The political right is the inevitable, rational product of an unequal society. At its inception, the modern Conservative Party was the political wing of the landed, aristocratic elite, determined to block demands for social change from below. When a modest extension of male suffrage was presented to Parliament in the 1830s, the hysterical Tory response included denouncing it as “a revolution that will overturn all the natural influences of rank and property”. With the advent of universal suffrage, it became impossible for the Tories to overtly present themselves as a political gravy train for the rich. To defend the interests of the established order, it was necessary to develop a wider popular appeal: whether by promising there was room at the top for the able and willing; through manipulating fears over, say, immigration or crime; by exploiting existing divisions in working-class communities.

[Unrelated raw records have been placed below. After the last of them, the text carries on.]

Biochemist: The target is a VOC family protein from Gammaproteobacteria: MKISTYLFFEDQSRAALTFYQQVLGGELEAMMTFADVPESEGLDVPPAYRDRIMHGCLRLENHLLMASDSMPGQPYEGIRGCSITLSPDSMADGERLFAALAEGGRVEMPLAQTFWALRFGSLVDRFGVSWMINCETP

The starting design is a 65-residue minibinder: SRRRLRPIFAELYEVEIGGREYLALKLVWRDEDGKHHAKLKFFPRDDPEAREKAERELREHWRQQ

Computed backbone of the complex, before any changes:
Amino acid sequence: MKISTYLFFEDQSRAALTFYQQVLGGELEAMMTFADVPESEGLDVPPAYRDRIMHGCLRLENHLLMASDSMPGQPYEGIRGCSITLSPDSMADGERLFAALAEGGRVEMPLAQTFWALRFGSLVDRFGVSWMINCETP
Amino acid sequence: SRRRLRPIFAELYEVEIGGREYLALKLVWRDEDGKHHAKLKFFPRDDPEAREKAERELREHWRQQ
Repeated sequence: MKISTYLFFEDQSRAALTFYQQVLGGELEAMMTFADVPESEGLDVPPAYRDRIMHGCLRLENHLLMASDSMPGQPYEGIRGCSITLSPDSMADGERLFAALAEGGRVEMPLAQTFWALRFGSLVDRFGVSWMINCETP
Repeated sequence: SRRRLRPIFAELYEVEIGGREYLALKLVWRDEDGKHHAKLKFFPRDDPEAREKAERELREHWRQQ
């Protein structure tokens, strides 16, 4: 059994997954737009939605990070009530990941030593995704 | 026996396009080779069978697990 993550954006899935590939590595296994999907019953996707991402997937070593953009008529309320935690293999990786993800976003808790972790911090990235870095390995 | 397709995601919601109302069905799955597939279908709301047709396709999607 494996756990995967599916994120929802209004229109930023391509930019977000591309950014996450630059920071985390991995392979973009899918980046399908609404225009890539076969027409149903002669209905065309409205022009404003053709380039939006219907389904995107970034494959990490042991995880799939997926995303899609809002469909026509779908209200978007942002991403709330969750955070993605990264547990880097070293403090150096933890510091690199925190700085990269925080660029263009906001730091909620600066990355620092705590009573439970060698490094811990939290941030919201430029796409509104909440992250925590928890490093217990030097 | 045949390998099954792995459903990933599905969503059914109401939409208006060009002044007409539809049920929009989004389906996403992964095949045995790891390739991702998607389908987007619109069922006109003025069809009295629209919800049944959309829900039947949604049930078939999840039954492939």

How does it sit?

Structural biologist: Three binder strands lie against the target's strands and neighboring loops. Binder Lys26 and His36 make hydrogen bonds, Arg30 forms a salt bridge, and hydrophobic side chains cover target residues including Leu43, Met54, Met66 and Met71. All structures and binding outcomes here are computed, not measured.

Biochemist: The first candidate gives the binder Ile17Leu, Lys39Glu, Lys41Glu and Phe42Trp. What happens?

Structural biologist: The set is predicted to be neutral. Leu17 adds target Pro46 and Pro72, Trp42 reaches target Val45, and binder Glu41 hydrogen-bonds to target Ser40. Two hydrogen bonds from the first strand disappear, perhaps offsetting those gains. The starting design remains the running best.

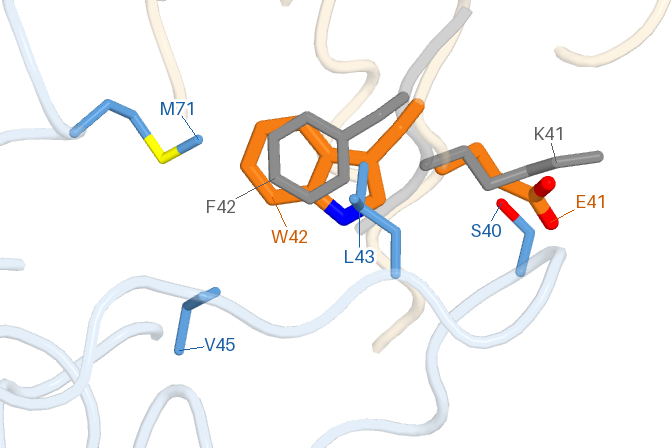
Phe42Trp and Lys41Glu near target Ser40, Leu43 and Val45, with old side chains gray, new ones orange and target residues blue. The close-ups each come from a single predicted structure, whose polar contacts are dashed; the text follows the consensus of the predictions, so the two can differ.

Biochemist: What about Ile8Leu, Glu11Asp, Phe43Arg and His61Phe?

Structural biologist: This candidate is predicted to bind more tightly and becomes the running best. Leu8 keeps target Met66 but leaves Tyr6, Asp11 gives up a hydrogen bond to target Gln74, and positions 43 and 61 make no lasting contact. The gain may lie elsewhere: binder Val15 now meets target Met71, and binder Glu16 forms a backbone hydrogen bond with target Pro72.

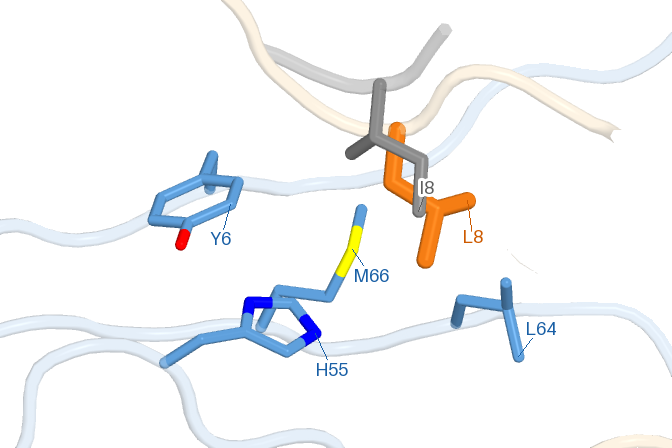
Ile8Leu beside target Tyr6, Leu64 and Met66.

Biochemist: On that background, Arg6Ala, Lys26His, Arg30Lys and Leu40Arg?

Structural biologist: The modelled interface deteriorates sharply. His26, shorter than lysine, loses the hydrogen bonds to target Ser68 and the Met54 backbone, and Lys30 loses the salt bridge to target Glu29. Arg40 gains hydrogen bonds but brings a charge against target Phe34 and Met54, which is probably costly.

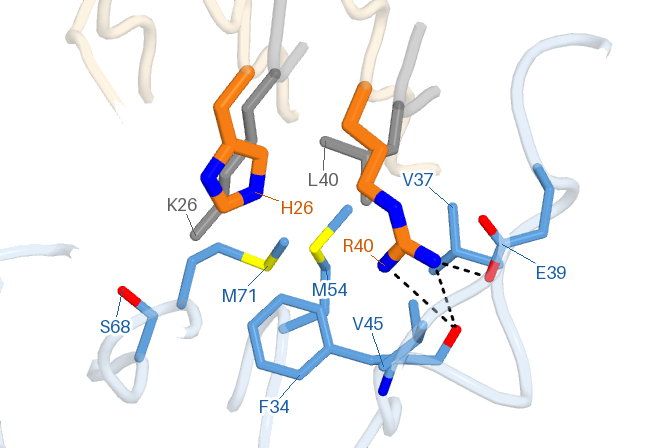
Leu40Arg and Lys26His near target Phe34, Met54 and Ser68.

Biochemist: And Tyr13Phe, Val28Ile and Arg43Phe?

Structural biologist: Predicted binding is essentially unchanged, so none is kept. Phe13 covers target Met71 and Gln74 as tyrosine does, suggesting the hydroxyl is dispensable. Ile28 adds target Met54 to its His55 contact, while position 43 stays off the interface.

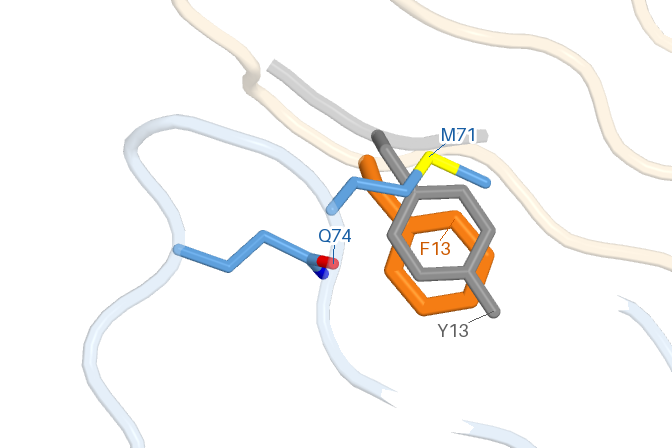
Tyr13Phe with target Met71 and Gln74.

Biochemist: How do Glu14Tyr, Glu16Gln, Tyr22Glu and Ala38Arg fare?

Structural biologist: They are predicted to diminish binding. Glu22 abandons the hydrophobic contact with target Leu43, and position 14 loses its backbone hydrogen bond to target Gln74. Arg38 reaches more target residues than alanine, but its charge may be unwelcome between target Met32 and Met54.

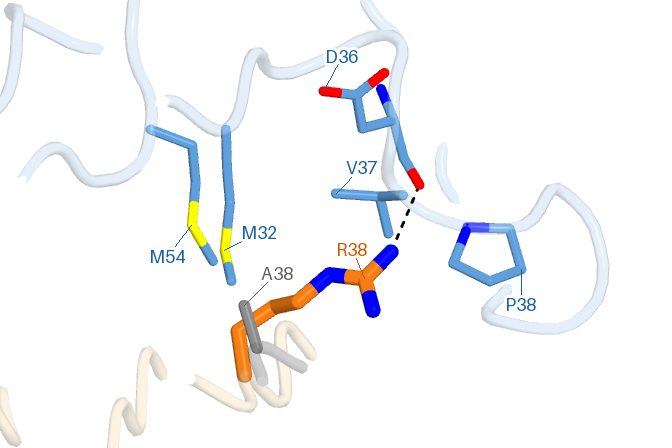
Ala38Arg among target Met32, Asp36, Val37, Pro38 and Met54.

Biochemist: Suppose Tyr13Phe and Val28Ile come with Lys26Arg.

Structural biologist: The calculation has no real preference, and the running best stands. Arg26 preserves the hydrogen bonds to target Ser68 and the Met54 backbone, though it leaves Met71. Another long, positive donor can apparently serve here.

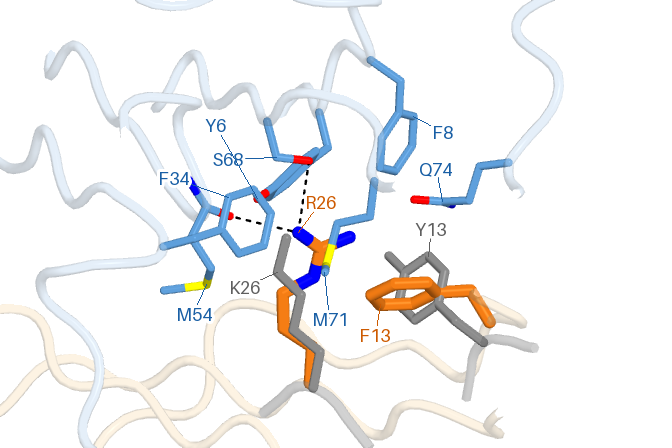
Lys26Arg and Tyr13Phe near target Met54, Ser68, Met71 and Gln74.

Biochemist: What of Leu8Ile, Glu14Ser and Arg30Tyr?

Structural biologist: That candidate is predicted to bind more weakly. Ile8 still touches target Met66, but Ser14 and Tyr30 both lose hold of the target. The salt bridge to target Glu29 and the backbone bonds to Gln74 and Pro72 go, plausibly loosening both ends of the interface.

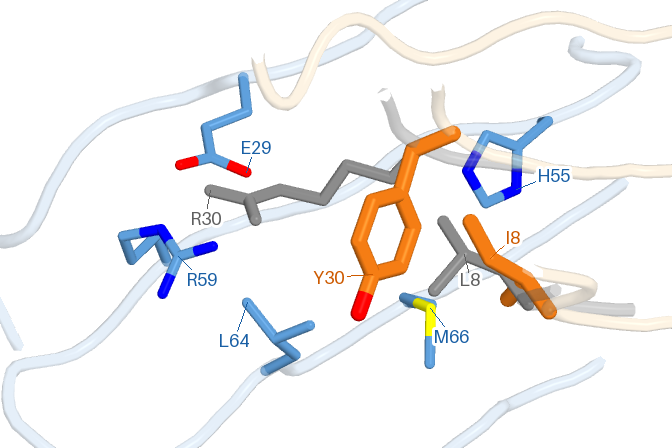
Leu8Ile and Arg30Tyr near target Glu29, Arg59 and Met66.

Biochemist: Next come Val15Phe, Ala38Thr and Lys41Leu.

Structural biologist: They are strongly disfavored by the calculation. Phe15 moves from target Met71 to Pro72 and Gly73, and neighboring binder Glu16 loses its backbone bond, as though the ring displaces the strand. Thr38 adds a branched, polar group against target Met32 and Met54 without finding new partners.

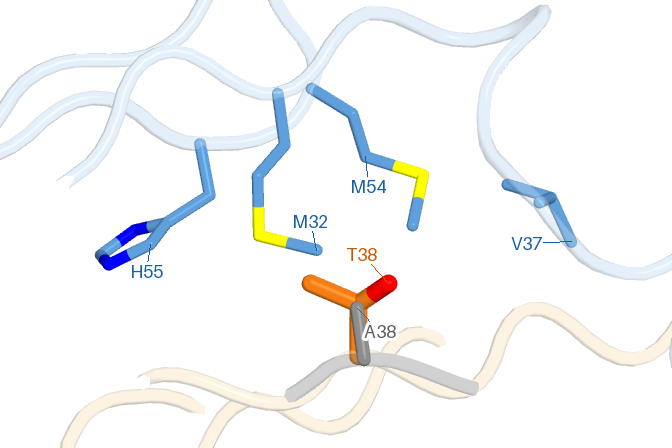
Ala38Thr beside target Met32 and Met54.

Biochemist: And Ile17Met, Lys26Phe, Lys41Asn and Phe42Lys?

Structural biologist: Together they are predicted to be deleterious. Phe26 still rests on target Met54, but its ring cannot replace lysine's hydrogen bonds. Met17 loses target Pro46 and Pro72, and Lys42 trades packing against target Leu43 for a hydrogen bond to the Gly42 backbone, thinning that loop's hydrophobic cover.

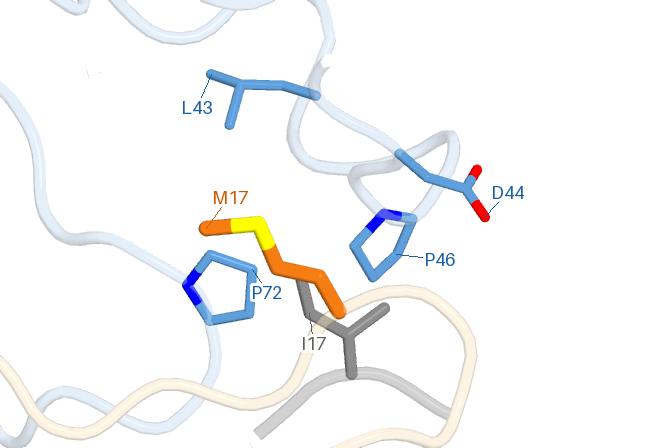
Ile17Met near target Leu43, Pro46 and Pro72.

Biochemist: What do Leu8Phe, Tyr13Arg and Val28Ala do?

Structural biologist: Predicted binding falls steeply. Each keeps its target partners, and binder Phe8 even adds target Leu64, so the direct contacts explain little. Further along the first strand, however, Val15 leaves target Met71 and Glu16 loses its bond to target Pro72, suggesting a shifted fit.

The human ability to rationalise is powerful indeed. Most of us like to believe we’re “doing the right thing”: a politician introducing a policy that any independent observer will find drives people into poverty will privately justify it to themselves as necessary or unavoidable or for the long-term good of those affected. It allows people – on the right as well as left – to stubbornly believe things in spite of all the facts. Take Iain Duncan Smith, who has a track record of misusing statistics to favour his attack on the welfare state. A former ministerial colleague of his was adamant that Duncan Smith believed in his own righteousness – but, crucially, was capable of holding two contradictory ideas in his head at the same time.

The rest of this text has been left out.